CAMP LEJEUNE, N.C. — Sailors assigned to Expeditionary Medical Facility Kilo (EMF-Kilo) strengthened their expeditionary medical capabilities during a three-day training evolution at Naval Medical Center Camp Lejeune's Healthcare Simulation (SIM) and Bioskills Center from June 22–24, 2026.
The training combined classroom instruction with hands-on medical scenarios then culminated in an integrated casualty receiving exercise involving Medical Battalion's En Route Care and Patient Evacuation Team.
"This evolution combined knowledge, skills and abilities with patient scenarios to hone the communication and teamwork our personnel will need to have in any austere environment," said Lt. Cmdr. Claire-Marie Vidrine, command training officer for EMF Kilo.

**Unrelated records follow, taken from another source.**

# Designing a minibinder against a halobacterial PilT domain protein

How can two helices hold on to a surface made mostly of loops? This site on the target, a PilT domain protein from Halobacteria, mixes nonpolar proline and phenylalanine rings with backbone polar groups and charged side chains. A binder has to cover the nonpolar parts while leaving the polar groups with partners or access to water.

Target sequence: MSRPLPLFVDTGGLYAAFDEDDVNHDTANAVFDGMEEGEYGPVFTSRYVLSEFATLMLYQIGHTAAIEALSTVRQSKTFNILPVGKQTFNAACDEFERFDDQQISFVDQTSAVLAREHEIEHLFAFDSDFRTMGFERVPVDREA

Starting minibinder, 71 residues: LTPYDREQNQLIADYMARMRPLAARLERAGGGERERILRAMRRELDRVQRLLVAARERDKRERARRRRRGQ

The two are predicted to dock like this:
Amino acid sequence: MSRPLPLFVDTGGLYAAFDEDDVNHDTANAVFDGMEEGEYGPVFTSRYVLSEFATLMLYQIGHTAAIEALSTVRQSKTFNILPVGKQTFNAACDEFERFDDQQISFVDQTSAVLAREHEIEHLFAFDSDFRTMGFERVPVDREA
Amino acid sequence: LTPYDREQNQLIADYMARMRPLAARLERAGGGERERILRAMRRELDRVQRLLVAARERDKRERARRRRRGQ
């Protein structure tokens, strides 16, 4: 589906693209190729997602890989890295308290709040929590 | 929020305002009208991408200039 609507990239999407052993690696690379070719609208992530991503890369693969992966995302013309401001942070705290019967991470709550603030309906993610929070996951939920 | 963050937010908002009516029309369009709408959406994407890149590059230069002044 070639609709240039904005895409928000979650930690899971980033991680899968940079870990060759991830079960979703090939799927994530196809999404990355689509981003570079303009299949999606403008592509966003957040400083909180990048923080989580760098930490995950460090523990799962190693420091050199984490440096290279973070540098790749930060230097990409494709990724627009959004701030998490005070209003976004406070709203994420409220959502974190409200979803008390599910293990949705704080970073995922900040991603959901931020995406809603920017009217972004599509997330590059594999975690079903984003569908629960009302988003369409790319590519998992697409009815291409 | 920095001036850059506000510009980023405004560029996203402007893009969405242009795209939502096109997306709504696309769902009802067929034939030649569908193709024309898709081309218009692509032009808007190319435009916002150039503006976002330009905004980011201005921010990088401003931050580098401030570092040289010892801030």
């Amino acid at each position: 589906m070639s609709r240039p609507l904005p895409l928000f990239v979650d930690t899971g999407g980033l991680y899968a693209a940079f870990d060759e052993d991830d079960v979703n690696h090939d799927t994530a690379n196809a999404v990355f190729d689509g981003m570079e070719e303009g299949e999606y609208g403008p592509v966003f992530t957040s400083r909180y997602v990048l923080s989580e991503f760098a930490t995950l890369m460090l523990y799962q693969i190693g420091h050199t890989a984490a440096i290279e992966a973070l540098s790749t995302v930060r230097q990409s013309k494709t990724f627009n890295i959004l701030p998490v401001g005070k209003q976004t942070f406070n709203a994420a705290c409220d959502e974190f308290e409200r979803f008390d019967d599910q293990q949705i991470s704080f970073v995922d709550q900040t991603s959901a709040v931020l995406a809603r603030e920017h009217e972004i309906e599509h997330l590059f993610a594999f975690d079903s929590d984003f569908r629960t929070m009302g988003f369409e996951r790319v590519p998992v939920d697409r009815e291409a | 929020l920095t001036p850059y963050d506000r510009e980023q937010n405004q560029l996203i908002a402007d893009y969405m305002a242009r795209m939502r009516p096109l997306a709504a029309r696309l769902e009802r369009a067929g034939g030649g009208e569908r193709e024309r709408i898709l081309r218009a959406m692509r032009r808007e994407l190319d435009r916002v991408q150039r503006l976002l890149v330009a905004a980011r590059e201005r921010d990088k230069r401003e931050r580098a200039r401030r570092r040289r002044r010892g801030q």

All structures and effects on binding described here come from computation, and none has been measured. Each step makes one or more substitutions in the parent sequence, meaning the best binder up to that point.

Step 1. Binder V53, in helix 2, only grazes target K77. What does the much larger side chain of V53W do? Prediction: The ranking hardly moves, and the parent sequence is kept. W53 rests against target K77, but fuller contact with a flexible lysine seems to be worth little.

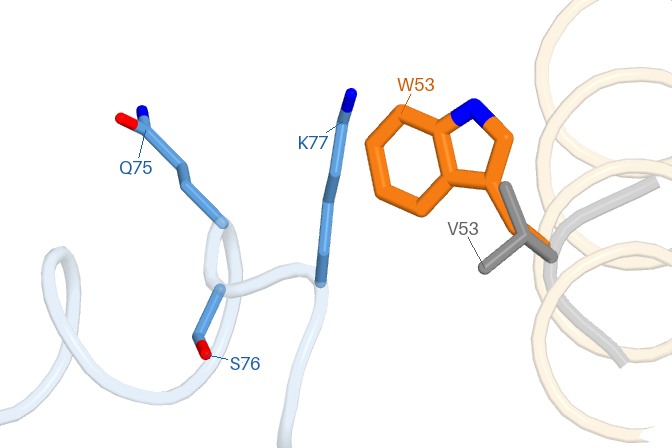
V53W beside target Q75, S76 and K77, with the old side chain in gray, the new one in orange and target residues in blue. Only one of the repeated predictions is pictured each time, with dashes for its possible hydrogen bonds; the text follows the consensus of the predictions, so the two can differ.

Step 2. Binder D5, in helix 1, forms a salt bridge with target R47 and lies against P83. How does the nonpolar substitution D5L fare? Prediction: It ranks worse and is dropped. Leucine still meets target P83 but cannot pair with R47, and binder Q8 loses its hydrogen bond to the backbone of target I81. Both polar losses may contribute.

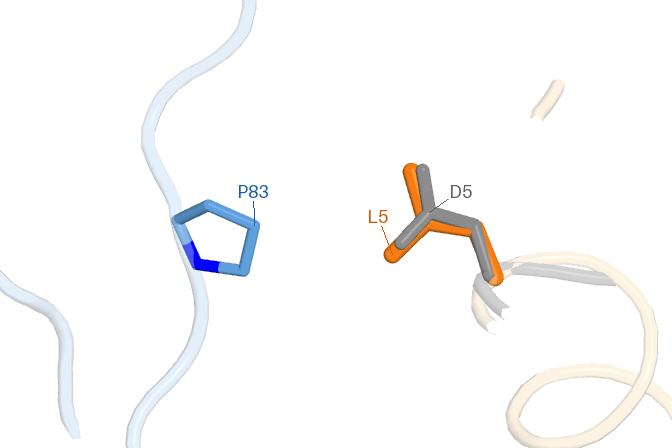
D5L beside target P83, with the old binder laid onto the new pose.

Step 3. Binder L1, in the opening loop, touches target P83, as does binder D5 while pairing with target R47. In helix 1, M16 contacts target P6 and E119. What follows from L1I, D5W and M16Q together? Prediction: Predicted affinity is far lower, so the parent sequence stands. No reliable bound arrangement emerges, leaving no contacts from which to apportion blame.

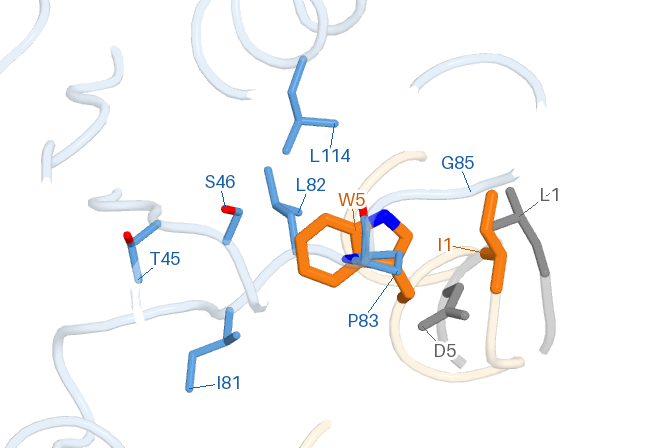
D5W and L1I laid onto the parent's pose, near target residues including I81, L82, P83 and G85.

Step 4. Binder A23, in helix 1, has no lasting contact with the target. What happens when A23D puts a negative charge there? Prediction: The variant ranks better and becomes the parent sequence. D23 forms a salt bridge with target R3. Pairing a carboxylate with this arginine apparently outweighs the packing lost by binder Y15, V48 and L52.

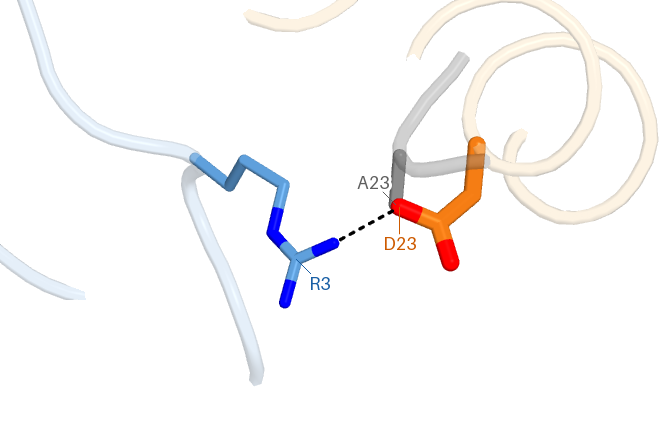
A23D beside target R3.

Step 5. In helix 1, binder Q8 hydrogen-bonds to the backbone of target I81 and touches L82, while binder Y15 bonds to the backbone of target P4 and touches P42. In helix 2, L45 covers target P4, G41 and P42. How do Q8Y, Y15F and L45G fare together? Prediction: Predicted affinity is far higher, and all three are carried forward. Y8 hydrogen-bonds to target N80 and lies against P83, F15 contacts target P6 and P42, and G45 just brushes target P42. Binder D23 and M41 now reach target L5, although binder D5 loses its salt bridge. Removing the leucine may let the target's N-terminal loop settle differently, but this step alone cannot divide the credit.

According to Vidrine and other training participants, the realistic scenarios were designed to strengthen communication, coordination, and teamwork essential to expeditionary patient care.
"The SIM training offered the opportunity for individuals across the casualty care team to come together as a team," said Lt. Cmdr. Justin Frisenda, an osteopathic surgeon with Naval Medical Center Camp Lejeune (NMCCL). "Corpsmen, nurses, and physicians across multiple specialties were able to see what it is like to receive casualties, apply resuscitative care, stabilize them, and get them ready for transport to the next echelon of care."

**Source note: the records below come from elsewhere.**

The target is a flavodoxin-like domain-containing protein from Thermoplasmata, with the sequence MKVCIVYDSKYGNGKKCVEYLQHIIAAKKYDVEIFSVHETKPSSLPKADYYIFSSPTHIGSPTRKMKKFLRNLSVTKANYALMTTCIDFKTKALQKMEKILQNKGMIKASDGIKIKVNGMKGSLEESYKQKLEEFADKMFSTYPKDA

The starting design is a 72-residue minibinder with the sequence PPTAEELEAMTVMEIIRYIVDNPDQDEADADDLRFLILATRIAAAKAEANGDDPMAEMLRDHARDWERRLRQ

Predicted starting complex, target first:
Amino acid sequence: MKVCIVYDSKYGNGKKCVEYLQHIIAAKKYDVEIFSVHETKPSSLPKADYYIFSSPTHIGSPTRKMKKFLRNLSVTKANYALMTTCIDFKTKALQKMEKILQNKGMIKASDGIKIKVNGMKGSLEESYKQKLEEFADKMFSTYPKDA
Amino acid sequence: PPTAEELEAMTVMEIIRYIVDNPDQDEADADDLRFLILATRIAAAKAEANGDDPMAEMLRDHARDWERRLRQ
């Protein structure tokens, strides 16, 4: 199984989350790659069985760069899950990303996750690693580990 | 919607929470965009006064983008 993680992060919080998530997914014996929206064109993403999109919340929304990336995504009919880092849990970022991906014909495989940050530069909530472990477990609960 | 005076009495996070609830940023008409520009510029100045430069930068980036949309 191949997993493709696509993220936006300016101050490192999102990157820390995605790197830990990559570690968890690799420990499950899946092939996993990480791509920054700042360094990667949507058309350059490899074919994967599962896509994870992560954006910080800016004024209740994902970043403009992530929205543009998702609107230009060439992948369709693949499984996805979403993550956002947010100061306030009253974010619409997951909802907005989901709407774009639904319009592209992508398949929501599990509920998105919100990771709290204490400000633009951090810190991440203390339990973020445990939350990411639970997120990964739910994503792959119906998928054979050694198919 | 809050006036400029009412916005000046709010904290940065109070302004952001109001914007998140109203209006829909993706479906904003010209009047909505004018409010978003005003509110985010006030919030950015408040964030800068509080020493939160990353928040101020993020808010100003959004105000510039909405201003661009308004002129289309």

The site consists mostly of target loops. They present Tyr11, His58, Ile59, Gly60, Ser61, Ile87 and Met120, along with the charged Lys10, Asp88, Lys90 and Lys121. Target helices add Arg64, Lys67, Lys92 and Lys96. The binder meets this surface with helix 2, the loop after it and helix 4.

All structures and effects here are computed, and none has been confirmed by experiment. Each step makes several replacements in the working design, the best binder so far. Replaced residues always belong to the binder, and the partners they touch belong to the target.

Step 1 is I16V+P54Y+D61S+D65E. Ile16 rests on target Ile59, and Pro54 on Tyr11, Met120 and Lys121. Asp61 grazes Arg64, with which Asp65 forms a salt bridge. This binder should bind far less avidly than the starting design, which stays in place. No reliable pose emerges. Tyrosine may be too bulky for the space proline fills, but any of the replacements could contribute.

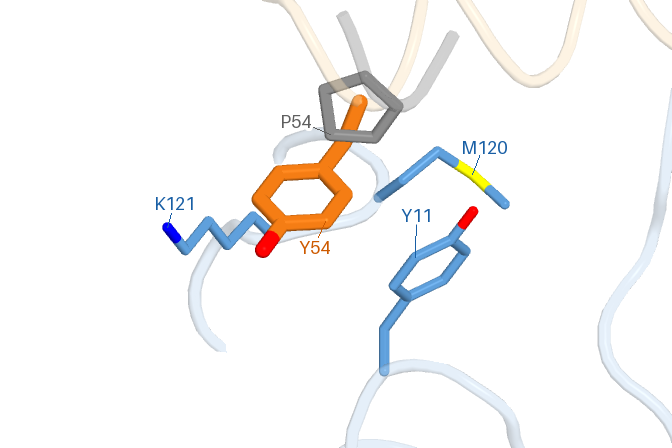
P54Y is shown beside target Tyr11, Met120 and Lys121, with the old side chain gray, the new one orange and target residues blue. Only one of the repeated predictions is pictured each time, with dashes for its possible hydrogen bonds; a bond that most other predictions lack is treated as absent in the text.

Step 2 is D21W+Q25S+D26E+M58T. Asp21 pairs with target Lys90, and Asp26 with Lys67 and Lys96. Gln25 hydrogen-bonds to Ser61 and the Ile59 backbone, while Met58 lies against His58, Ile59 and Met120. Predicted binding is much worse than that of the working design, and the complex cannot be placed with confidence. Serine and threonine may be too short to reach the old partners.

In addition to practicing clinical skills, participants focused on the administrative processes required in expeditionary medicine, a setting in which electronic medical records are often unavailable.
"For this iteration, we spent time focusing on proper documentation," Frisenda said. "Whether it was blood transfusions, ordering labs or submitting patient movement requests, the team executed appropriate administrative controls to maximize patient safety while the patient progressed through the spectrum of care."
The exercise also introduced many junior Sailors to specialized medical procedures and equipment they may encounter during operational deployments.
"Several of the junior enlisted have never been deployed or exposed to specialized care equipment such as cricothyroidotomy and Resuscitative Endovascular Balloon Occlusion of the Aorta ," Frisenda said. "This training provided a safe environment to apply the practices and principles of this specialized equipment. This sort of controlled exposure can be critical to improving outcomes when the next exposure for these corpsmen and officers may be down range."
EMF-Kilo plans to hopefully be able to conduct similar simulation training on a quarterly basis to ensure its medical teams remain proficient and ready to provide high-quality care wherever the mission requires.
EMF-Kilo is the expeditionary readiness platform attached to Navy Medicine Readiness and Training Command Camp Lejeune and is comprised of approximately hundreds of personnel ready to deploy field hospital capabilities during humanitarian or combat mission.